Growing Mobile Data and Value-Added Services in India
I wrote earlier about India’s Red and Blue Mobile markets, and ended by saying that “the action (and value) going ahead in India will be not in Voice but Data and VAS (Value-Added Services) in India’s most valuable Red Market.” The question is: how does that happen? How can VAS become a bigger opportunity for mobile operators and the rest of the ecosystem?
There are five things that need to come together to make this a reality:
Reasonably-priced Flat-rate Data Plans: The US leads the way here. From being a laggard in the use of mobile data, the US is now showing the way with all operators having flat-rate data plans. In India, the right price point, according to me, is Rs 100 per month.

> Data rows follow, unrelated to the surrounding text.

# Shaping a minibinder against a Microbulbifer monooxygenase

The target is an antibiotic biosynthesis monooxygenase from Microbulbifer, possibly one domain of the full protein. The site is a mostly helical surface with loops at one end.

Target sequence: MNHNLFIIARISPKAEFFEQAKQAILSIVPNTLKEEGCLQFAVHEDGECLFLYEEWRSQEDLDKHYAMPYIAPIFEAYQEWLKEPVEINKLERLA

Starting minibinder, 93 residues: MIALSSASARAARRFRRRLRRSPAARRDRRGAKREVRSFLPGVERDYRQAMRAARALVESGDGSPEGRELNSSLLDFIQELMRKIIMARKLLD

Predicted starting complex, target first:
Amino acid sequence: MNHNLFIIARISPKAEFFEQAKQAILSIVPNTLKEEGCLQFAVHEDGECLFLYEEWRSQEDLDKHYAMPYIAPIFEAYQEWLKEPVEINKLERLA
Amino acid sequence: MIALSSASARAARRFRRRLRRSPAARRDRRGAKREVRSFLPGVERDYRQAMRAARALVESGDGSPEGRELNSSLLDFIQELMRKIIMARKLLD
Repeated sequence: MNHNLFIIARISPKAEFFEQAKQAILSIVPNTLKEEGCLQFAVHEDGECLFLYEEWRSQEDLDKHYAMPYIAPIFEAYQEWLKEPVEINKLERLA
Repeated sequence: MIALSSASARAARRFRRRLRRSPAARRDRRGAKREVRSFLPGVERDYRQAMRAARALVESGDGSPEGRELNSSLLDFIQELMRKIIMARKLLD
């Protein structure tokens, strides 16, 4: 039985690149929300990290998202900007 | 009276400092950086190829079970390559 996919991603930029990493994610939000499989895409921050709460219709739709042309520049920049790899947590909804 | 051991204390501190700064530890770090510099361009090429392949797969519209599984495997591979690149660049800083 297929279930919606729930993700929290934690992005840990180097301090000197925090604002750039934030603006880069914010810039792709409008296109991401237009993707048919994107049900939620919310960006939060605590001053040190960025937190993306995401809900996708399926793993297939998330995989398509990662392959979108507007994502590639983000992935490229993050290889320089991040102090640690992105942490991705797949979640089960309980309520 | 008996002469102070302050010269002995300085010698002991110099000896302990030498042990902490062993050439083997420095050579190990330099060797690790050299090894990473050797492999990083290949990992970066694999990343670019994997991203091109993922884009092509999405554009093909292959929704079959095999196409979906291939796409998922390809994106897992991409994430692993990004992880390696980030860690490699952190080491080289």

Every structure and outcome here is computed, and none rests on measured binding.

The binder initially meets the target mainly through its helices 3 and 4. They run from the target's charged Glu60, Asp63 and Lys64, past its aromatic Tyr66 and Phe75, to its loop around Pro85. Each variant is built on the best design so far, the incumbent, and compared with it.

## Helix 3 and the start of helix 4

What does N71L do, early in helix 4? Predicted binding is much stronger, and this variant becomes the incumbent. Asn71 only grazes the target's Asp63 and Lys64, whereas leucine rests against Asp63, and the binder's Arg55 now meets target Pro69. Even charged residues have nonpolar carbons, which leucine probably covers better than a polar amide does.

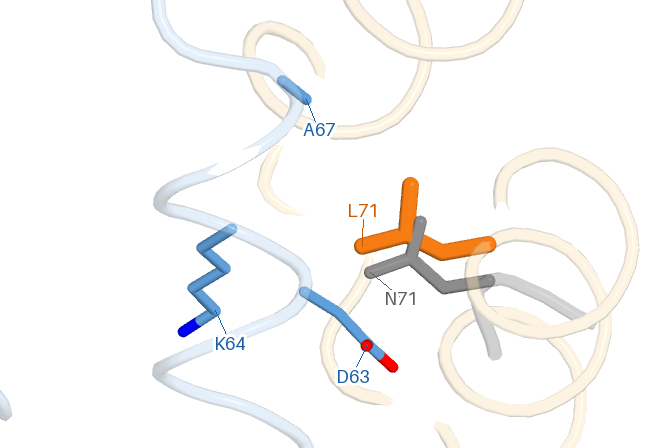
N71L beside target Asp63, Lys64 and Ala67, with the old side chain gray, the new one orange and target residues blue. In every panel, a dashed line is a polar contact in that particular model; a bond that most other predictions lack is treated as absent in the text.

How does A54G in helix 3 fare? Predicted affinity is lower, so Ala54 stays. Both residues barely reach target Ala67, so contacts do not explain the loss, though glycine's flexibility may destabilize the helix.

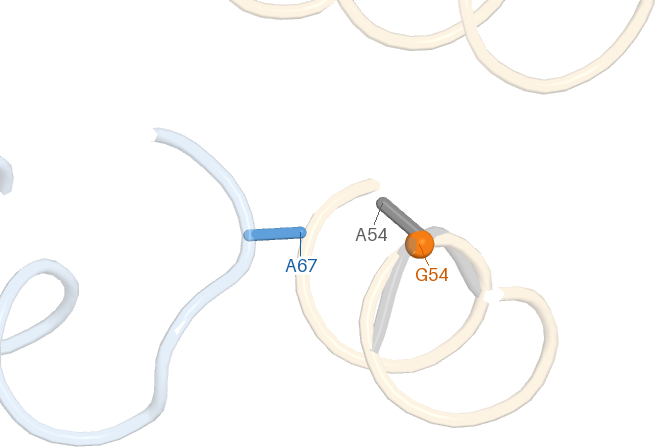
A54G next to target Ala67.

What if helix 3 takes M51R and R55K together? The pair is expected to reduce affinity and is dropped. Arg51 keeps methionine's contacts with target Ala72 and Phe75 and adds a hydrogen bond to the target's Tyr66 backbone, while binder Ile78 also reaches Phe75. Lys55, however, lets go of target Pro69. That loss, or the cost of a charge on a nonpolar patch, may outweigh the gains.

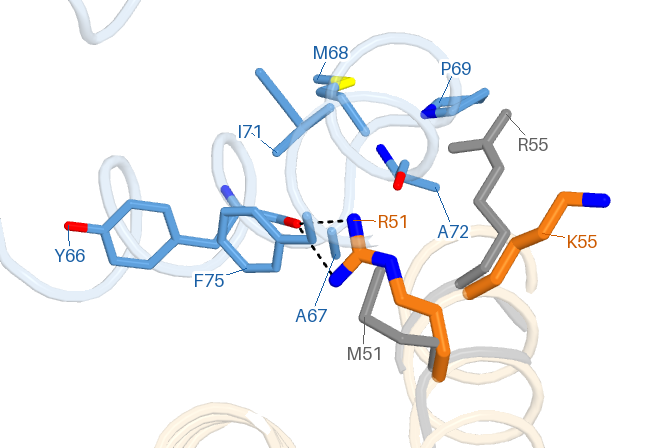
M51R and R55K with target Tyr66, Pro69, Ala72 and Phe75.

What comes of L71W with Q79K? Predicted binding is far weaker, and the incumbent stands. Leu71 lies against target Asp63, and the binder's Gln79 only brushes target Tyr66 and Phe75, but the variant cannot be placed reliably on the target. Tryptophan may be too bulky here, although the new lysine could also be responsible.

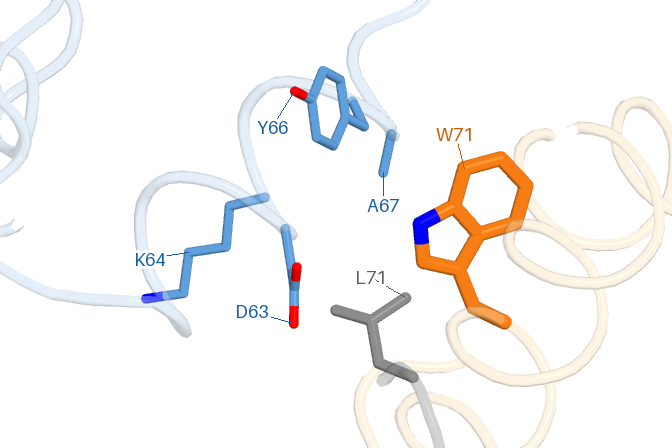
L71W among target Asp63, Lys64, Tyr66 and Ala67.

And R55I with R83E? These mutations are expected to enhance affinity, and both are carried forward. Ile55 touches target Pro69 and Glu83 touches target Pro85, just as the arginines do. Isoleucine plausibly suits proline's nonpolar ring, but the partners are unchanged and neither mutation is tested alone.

A plan like this will encourage the use of the mobile Internet and other services, and create the necessary pull for companies to start building out mobile data services. Operators will benefit from large-scale adoption of data plans.
More Spectrum for Operators: Mobile operators in India have to make do with much less spectrum than almost anywhere in the world. The big cities, especially metros, have a severe shortage of spectrum. And so, mobile operators tend to focus on using the spectrum for voice rather than data. This needs to change. A worry is that even when 3G comes along (and that date still seems a year away – as it has been for the past 3 years), operators will focus more on voice than VAS given the spectrum constraints.
Better Revenue Shares for Off-deck VAS Players: Mobile operators need to encourage off-deck VAS players and provide them support for billing. In this case, the billing fee should be 15% or so, rather than the 50-75% that is currently the norm (and which can continue for on-deck services). This will encourage VAS players to create a wide variety of services, since it provides a revenue stream where subscribers pay rather than a complete reliance only on advertising.
Separate VAS from the Government Fees: VAS should be treated separately so that operators don’t end up paying the 12-15% of topline as revenue share to the government. In fact, for VAS, service tax also needs to be applicable only depending on the actual service. For example, if my cash balance as a subscriber is used to pay for a book purchase, then it does not make sense to pay nearly 25% taxes. In that situation, the mobile operator is acting more as a mall than a telecom operator.
Creation of a VAS Operator Licence: I have elaborated on this point in an earlier post.
Taken together, these steps can help drive mobile value-added services in a big way in India. A combination of factors stunted the growth of the wireline Internet and eCommerce in India. We have an opportunity to ensure a different ending in the mobile space.